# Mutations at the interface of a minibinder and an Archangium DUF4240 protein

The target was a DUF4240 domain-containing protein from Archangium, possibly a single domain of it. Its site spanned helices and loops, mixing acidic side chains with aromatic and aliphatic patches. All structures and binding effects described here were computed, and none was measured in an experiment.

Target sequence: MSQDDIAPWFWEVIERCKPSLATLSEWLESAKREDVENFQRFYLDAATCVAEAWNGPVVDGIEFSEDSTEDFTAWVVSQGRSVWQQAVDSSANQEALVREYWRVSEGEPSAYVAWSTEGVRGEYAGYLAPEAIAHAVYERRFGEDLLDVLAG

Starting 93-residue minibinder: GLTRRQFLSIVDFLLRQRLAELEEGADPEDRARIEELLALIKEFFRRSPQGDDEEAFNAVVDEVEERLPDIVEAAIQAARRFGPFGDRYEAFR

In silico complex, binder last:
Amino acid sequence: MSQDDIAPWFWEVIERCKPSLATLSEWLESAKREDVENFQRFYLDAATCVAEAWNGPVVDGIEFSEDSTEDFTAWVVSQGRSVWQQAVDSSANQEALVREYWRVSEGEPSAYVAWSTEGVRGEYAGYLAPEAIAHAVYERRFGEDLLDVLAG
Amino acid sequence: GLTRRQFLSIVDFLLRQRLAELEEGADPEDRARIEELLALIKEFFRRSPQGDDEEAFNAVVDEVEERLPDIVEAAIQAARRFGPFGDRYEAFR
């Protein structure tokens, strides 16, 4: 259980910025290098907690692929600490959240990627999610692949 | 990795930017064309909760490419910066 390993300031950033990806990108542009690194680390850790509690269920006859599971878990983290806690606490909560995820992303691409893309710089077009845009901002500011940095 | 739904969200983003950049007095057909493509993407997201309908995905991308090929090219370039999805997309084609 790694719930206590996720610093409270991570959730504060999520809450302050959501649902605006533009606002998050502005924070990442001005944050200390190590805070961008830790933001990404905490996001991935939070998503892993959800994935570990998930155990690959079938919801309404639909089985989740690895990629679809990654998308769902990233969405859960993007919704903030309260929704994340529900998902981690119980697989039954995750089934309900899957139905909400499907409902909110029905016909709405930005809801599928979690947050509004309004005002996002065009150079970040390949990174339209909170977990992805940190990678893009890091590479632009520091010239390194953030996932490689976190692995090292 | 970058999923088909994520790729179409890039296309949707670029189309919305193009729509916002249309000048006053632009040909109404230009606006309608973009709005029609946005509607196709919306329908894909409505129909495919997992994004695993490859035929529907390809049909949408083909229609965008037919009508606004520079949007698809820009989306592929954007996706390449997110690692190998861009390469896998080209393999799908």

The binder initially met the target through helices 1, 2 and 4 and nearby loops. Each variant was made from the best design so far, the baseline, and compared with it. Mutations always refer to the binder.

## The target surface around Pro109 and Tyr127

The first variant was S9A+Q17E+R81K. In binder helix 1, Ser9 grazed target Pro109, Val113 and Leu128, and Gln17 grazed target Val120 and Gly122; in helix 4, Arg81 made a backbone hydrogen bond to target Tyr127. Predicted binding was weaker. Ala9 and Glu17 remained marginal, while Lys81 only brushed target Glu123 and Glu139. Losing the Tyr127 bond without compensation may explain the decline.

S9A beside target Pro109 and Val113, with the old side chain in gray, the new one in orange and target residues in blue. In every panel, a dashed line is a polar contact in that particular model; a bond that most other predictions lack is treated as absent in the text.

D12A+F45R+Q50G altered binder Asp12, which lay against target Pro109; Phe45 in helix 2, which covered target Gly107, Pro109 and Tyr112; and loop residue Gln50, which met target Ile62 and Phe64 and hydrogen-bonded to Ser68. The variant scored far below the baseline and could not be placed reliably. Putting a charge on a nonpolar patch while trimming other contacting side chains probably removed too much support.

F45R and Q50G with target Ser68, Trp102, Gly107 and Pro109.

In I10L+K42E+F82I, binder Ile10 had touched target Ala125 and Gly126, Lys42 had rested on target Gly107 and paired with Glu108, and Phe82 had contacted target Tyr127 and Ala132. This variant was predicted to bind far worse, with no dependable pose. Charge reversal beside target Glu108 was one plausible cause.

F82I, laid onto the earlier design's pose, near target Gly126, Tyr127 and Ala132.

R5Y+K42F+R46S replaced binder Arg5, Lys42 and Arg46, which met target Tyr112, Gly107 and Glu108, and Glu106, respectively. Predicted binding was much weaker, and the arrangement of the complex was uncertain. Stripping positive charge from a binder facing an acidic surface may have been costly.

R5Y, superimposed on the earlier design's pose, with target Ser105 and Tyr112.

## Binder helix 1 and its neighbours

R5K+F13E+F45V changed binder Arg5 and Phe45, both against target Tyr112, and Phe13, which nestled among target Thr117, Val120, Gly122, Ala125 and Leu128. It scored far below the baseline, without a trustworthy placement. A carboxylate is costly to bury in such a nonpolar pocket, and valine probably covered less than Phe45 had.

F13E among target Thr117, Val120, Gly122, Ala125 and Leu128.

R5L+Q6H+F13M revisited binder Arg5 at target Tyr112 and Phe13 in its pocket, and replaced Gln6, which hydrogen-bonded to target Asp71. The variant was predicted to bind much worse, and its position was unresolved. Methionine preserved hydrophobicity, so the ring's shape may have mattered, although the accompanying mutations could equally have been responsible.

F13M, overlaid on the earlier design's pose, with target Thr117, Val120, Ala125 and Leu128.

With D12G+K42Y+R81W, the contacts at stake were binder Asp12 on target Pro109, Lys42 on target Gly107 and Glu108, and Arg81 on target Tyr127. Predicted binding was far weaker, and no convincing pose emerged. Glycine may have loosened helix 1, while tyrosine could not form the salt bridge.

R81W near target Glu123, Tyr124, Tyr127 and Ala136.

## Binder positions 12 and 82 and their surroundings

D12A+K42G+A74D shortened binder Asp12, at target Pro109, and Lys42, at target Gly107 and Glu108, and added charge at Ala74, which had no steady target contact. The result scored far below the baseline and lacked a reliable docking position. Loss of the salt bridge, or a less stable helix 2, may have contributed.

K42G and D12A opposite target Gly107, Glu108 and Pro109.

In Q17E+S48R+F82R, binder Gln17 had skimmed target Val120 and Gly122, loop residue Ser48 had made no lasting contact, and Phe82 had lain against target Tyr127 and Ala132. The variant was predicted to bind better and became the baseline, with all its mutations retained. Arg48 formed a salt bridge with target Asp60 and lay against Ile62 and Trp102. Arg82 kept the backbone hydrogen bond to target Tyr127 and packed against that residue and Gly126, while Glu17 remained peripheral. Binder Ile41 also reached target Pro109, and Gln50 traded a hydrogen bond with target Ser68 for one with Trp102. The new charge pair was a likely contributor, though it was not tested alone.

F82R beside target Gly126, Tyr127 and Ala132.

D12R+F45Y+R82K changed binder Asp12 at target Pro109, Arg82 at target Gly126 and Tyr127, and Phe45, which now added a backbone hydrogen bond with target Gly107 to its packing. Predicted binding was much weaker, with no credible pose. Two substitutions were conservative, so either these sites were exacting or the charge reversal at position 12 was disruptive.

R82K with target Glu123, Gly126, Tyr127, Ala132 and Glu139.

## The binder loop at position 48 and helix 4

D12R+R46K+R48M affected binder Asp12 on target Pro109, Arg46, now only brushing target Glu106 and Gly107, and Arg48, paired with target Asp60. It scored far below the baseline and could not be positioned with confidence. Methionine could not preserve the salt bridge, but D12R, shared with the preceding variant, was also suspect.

What you will do -
Look above and return each line of the records exactly, from the very first through the line with "In silico complex, binder", both included.

Output for this exercise -
# Mutations at the interface of a minibinder and an Archangium DUF4240 protein

The target was a DUF4240 domain-containing protein from Archangium, possibly a single domain of it. Its site spanned helices and loops, mixing acidic side chains with aromatic and aliphatic patches. All structures and binding effects described here were computed, and none was measured in an experiment.

Target sequence: MSQDDIAPWFWEVIERCKPSLATLSEWLESAKREDVENFQRFYLDAATCVAEAWNGPVVDGIEFSEDSTEDFTAWVVSQGRSVWQQAVDSSANQEALVREYWRVSEGEPSAYVAWSTEGVRGEYAGYLAPEAIAHAVYERRFGEDLLDVLAG

Starting 93-residue minibinder: GLTRRQFLSIVDFLLRQRLAELEEGADPEDRARIEELLALIKEFFRRSPQGDDEEAFNAVVDEVEERLPDIVEAAIQAARRFGPFGDRYEAFR

In silico complex, binder last:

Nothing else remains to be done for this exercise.